“我有因果咒术,你们是逃不了的,”叶凝眼睛微眯,手上一动,纪渊就脸色忽变,手腕上的血痕开始蔓延。
若是蔓延到心脏,恐怕会危及性命!
这大概就是叶凝为何有恃无恐的缘故,不过她也不敢赌,那位太上长老太邪门了,若是让他把这两人带走,指不定有什么法子能解除她的咒术。

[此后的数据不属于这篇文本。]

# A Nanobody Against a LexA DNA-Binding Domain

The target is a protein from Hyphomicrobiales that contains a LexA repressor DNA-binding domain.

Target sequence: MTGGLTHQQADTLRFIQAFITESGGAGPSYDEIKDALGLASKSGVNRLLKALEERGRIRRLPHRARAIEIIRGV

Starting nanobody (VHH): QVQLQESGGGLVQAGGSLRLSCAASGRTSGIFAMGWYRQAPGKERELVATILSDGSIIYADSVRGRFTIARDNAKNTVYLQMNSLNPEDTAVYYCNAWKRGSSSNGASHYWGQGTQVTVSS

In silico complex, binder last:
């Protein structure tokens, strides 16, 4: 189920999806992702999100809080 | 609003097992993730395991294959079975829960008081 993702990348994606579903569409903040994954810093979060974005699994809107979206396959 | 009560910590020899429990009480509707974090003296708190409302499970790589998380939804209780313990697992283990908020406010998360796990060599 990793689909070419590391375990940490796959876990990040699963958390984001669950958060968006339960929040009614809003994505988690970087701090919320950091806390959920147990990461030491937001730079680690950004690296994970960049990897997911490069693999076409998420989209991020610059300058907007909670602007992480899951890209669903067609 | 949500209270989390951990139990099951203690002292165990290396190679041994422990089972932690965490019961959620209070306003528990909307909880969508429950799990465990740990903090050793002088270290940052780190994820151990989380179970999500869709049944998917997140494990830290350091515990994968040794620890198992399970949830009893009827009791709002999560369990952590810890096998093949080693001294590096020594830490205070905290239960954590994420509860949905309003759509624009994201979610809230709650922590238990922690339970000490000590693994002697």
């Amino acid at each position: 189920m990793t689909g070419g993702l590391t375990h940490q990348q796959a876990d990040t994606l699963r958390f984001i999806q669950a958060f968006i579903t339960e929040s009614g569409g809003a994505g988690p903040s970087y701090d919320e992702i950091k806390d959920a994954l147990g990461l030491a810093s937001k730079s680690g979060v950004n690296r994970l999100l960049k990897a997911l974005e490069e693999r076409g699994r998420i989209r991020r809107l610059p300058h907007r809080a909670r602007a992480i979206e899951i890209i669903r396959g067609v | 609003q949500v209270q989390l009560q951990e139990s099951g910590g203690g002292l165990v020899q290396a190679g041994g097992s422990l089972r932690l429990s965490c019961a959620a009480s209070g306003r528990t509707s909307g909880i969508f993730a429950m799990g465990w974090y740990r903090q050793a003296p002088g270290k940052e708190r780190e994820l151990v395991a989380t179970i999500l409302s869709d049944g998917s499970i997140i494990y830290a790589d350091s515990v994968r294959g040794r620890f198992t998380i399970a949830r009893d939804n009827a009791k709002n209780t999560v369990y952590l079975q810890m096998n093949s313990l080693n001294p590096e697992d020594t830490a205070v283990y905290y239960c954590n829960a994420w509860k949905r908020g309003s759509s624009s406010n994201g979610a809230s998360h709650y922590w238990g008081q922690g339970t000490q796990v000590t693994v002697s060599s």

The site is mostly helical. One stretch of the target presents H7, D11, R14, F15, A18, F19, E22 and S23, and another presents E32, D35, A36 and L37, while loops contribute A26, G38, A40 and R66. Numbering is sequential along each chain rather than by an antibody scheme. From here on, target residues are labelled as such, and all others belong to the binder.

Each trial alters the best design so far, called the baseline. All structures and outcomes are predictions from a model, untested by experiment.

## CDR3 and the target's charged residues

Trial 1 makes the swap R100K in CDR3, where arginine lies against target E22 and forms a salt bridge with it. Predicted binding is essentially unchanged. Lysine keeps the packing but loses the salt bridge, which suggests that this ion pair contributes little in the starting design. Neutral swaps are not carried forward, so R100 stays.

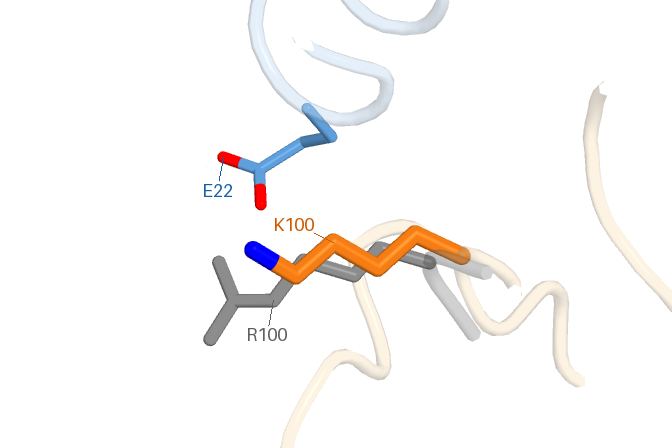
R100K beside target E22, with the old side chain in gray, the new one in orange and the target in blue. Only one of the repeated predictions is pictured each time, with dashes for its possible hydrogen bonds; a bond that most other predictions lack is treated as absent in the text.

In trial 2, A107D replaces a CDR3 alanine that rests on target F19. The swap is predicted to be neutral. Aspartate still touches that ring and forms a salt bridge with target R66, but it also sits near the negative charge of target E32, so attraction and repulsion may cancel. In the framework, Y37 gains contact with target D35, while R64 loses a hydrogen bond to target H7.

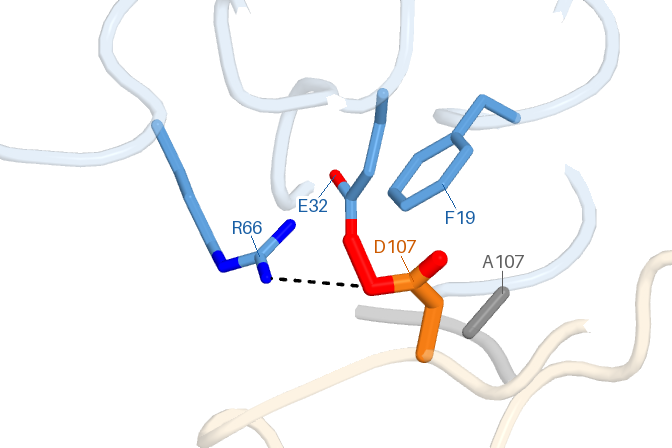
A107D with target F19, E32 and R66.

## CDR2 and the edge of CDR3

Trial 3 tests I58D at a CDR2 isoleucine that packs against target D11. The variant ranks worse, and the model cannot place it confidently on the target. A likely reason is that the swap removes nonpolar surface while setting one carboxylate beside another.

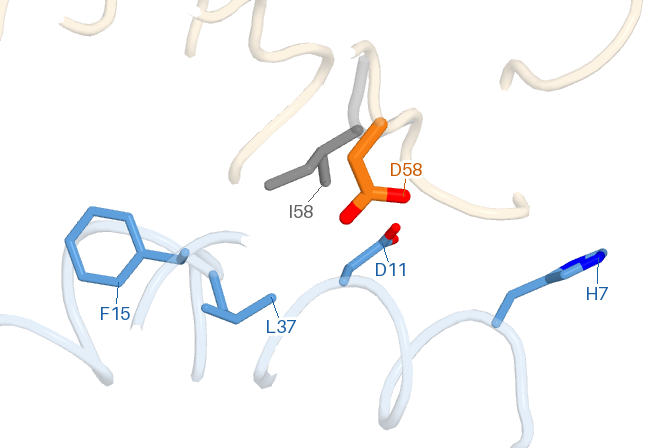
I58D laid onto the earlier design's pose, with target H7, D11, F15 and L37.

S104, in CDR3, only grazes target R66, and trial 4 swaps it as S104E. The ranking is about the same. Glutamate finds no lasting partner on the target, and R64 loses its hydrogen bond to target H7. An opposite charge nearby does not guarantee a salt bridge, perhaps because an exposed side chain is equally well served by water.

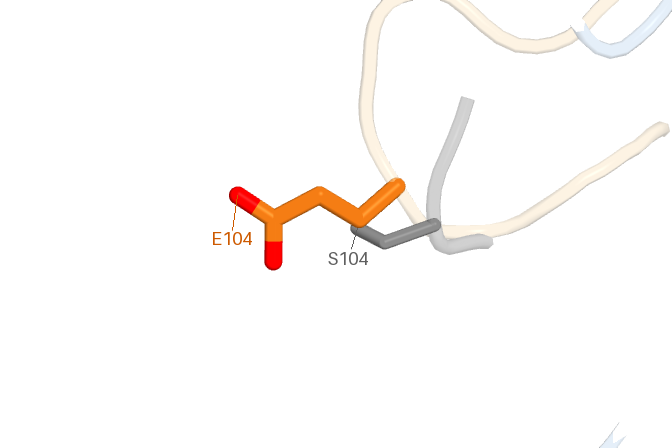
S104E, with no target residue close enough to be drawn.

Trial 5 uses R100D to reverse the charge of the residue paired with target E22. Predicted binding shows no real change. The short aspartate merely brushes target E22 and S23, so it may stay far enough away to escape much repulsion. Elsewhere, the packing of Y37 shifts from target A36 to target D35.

纪渊的表情一阵扭曲,他另一只手捏着腰间的玉佩,现在大概就是到了万不得已的地步了。
他和师兄绝对不可以在这里出事!
虽然和大师兄死在一起,也是挺不错的……
“大师兄,你……”纪渊刚回过神来,就发现叶浮白不知何时站在了他的身边,掐住他的手腕。
纪渊眼睁睁地看着叶浮白蹲了下来,嘴唇贴上了他的手腕,下一刻,一阵刺痛,大师兄咬破了他的手腕。
“叶浮白!你在做什么!”叶凝这一次急了,地上的血肉又开始蠕动,试图凝结成一个血人。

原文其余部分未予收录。